◆ **Task goal**: How many of the lines below contain "What"? Answer with that number alone.

◆ **The records**:
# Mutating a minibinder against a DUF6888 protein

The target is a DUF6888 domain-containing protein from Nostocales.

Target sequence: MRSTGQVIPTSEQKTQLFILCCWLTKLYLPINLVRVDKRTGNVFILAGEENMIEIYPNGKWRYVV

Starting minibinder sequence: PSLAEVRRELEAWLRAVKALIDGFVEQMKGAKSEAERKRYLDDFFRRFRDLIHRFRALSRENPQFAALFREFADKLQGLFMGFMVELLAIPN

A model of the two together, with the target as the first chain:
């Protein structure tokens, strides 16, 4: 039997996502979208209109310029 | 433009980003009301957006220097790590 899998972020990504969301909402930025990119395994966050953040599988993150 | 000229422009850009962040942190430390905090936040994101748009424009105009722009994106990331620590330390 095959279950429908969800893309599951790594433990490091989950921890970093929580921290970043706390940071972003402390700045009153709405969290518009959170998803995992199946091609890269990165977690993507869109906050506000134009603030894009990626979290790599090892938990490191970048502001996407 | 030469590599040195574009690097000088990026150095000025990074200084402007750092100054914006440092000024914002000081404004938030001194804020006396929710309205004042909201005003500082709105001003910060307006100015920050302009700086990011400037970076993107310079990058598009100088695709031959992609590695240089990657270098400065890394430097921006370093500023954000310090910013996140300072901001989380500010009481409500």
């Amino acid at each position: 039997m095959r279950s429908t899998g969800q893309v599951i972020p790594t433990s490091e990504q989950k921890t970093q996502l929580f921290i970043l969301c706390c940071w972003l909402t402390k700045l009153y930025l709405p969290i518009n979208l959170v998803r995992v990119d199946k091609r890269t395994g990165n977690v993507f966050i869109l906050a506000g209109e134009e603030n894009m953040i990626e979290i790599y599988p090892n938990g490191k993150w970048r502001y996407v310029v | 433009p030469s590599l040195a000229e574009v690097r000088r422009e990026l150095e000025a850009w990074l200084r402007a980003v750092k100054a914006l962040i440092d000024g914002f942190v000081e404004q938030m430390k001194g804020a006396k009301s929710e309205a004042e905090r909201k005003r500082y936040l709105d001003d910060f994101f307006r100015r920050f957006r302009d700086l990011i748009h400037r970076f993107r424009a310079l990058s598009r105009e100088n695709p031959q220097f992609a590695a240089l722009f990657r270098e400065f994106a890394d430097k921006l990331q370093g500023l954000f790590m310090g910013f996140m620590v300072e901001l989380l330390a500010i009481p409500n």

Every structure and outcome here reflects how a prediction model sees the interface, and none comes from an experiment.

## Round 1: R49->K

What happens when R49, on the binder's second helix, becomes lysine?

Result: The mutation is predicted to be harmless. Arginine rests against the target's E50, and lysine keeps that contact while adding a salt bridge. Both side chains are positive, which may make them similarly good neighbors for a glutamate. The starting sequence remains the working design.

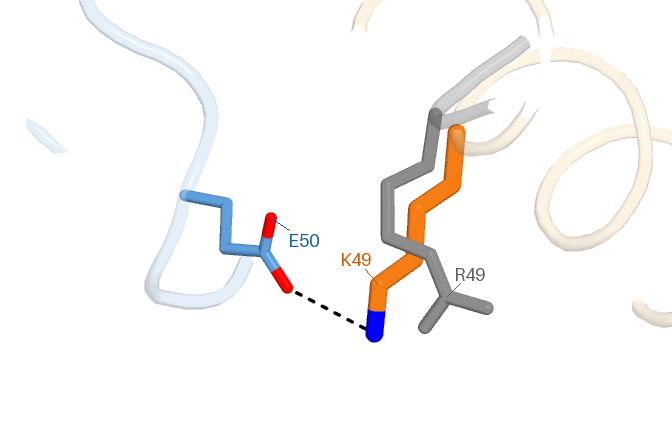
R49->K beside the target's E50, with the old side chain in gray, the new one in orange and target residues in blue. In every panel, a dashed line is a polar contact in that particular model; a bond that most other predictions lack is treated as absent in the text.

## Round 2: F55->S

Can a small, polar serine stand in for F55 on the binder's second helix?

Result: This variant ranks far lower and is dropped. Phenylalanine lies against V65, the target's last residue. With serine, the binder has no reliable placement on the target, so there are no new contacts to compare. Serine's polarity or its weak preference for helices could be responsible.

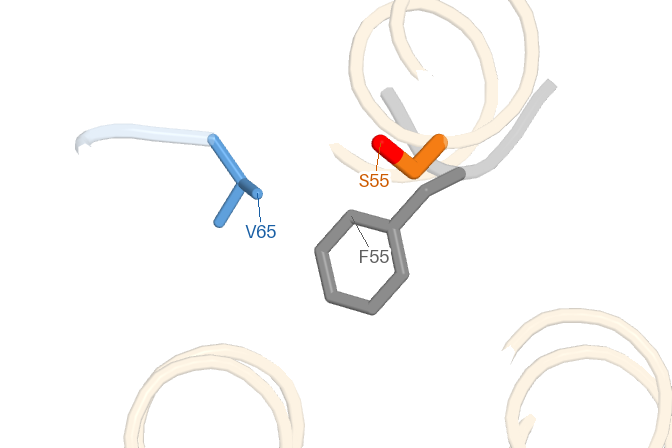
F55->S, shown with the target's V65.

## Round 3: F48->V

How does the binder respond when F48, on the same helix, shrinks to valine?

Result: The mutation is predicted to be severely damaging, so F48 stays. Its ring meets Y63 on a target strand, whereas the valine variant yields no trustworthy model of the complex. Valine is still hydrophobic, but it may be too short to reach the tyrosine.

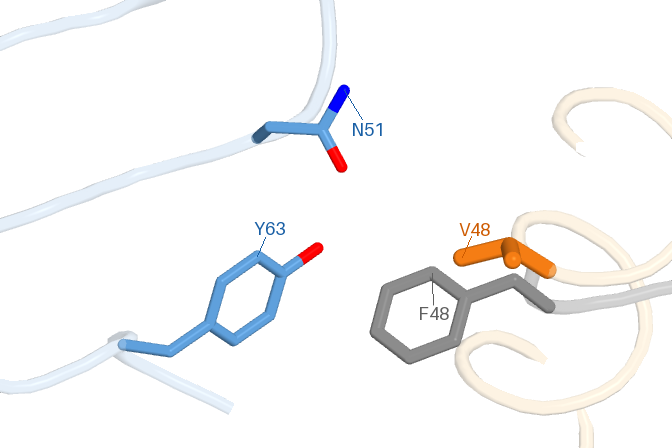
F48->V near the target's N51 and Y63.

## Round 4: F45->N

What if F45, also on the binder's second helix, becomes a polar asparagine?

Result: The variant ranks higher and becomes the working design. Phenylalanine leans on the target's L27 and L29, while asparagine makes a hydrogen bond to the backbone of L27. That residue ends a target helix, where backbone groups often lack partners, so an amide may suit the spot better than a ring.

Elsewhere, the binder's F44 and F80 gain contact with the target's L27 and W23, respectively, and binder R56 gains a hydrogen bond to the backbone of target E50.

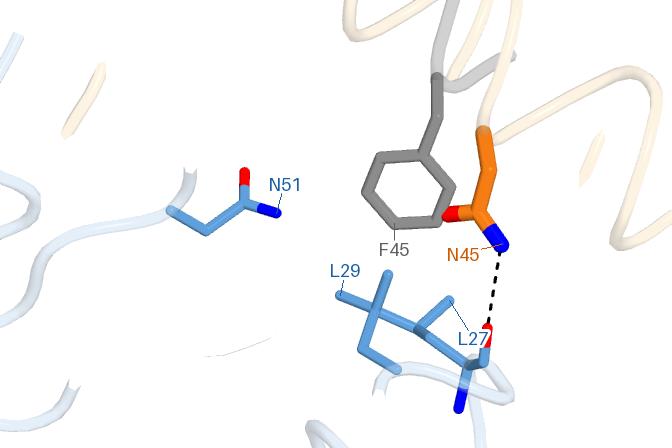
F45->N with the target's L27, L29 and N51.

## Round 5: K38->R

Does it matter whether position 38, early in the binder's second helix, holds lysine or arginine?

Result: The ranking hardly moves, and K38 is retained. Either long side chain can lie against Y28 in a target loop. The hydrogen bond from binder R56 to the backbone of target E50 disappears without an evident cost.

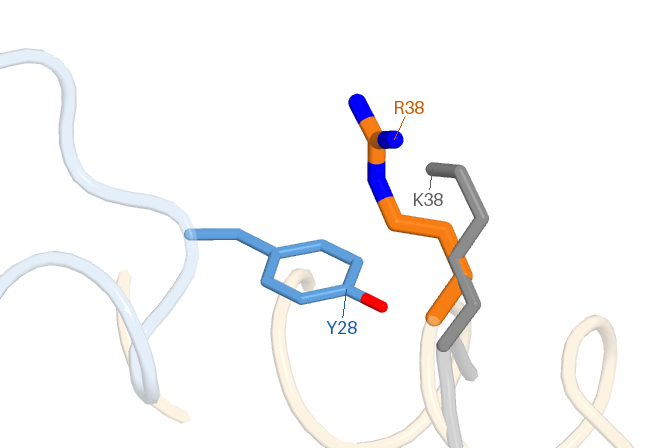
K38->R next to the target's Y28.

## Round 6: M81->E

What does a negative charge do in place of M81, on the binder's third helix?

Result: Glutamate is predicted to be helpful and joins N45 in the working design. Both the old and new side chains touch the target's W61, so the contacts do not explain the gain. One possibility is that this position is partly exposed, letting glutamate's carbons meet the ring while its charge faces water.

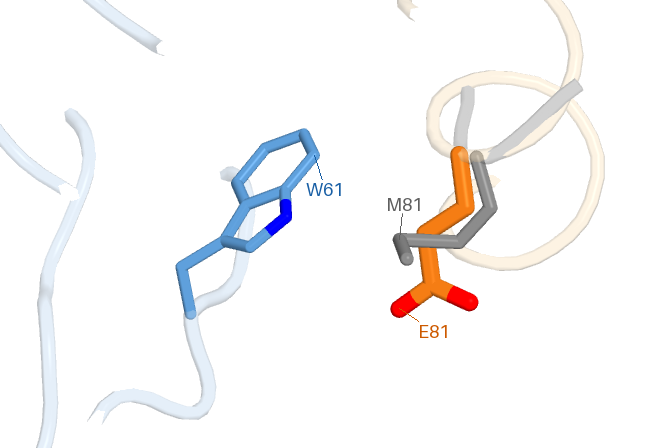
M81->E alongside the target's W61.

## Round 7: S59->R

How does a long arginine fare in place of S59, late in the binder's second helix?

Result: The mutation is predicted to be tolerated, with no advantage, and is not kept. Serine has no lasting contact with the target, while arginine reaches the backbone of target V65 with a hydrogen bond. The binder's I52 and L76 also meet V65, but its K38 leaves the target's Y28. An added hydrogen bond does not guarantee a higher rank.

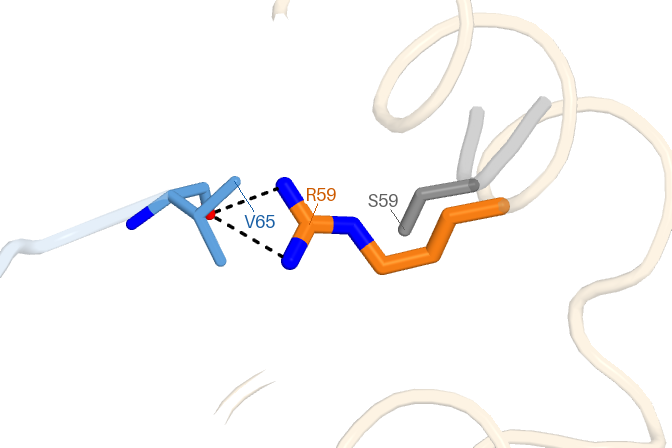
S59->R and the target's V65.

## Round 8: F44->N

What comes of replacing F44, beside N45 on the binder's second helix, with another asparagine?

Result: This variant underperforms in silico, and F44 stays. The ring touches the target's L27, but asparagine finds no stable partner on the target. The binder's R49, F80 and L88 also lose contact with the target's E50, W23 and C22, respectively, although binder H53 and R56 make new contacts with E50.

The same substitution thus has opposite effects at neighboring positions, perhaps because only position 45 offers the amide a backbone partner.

◆ **Finished exercise**: 4